Sport : Ribbeck verspricht offensive Einstellung der Nationalmannschaft

G. Derichs/O. Hartmann

Die deutschen Nationalspieler sinnen auf Revanche, der Teamchef verspricht einen Drei-Mann-Sturm, und der Präsident entdeckt bei der Stippvisite eine verschworene Gemeinschaft. Wie ein Patron besuchte DFB-Chef Egidius Braun die Nationalmannschaft beim Training im Münchner Olympiastadion, wo am Sonnabend gegen die Türkei das EM-Ticket gelöst werden soll. "Das ist keine Millionärstruppe. Bei den Spielern spürt man Begeisterung und Emotion. Sie wollen das 0:1 aus dem Hinspiel unbedingt korrigieren", befand Braun. Für das Duell um den Sieg und die damit verbundene Direktqualifikation zur EM-Endrunde ließ er keine Zweifel an der Vorgabe: "Das Spiel hat eine sehr große Bedeutung. Ich erwarte natürlich einen Sieg."

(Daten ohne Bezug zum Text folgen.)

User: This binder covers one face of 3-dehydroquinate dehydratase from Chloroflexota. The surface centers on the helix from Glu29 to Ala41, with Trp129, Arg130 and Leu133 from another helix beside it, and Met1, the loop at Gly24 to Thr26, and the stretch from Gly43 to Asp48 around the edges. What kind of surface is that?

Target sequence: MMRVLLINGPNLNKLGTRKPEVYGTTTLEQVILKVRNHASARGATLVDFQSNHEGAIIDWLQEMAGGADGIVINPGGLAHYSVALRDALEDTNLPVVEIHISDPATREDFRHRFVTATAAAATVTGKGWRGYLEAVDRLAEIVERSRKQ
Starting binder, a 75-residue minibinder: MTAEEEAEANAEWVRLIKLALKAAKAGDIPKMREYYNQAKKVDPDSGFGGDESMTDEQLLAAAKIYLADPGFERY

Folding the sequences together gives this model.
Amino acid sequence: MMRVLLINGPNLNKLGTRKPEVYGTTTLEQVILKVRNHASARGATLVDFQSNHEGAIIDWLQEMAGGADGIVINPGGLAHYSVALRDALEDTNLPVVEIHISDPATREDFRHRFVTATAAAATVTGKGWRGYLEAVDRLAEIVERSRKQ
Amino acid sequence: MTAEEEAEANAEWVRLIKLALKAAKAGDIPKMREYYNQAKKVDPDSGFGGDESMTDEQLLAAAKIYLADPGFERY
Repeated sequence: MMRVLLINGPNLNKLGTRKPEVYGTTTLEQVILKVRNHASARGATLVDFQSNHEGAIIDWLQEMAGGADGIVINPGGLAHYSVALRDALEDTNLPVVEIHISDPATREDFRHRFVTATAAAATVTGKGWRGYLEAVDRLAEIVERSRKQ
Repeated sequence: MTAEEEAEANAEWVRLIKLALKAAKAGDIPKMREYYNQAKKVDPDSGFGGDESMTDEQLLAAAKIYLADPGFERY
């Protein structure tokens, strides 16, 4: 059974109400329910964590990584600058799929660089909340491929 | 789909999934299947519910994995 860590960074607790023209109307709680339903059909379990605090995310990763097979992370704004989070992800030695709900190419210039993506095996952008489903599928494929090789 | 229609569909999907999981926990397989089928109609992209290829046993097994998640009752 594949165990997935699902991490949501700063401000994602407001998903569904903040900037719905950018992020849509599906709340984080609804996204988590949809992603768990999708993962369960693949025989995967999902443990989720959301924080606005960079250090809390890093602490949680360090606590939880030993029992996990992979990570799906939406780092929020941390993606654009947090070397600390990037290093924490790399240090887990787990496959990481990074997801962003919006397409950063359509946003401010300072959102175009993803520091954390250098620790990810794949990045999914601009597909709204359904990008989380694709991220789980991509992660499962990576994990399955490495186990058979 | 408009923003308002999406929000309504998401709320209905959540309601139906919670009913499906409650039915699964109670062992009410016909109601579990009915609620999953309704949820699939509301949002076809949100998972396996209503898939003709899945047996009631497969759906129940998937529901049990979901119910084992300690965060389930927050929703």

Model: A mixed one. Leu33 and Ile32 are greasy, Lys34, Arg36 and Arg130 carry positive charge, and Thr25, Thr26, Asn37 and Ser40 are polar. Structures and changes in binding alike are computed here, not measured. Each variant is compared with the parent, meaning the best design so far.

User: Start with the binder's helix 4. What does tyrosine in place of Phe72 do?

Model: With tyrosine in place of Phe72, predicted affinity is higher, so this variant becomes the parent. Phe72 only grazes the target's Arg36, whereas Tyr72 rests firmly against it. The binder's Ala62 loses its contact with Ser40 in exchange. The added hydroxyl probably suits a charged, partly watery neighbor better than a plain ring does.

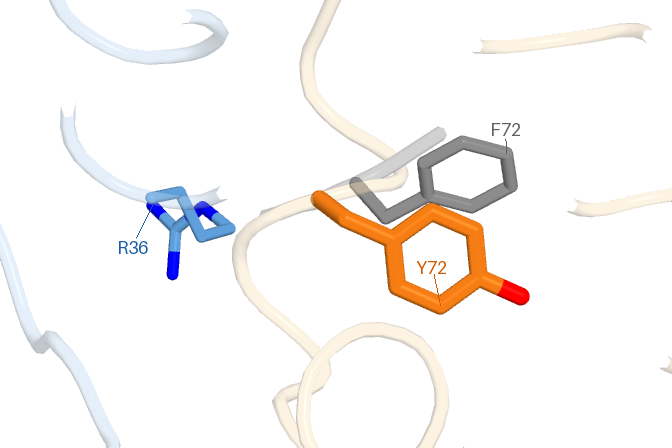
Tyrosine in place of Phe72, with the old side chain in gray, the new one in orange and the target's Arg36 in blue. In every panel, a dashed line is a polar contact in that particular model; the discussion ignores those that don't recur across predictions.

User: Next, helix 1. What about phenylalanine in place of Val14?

Damit deckten sich seine Vorstellungen des 74-Jährigen exakt mit den Plänen der sportlichen Leitung. Teamchef Erich Ribbeck frischte die Erinnerung an das Hinspiel in Bursa vor einem Jahr auf. "Es hat uns sehr gewurmt, dass wir verloren haben, obwohl wir nicht die schlechtere Mannschaft waren. Deswegen haben wir noch eine Rechnung offen", erklärte Ribbeck nach dem Training am Mittwoch. Zugleich kündigte der 62-Jährige an, dass er trotz der günstigen Ausgangslage - der Europameister benötigt nur einen Punkt für die direkte EM-Qualifikation - an seinem Offensivkonzept festhält.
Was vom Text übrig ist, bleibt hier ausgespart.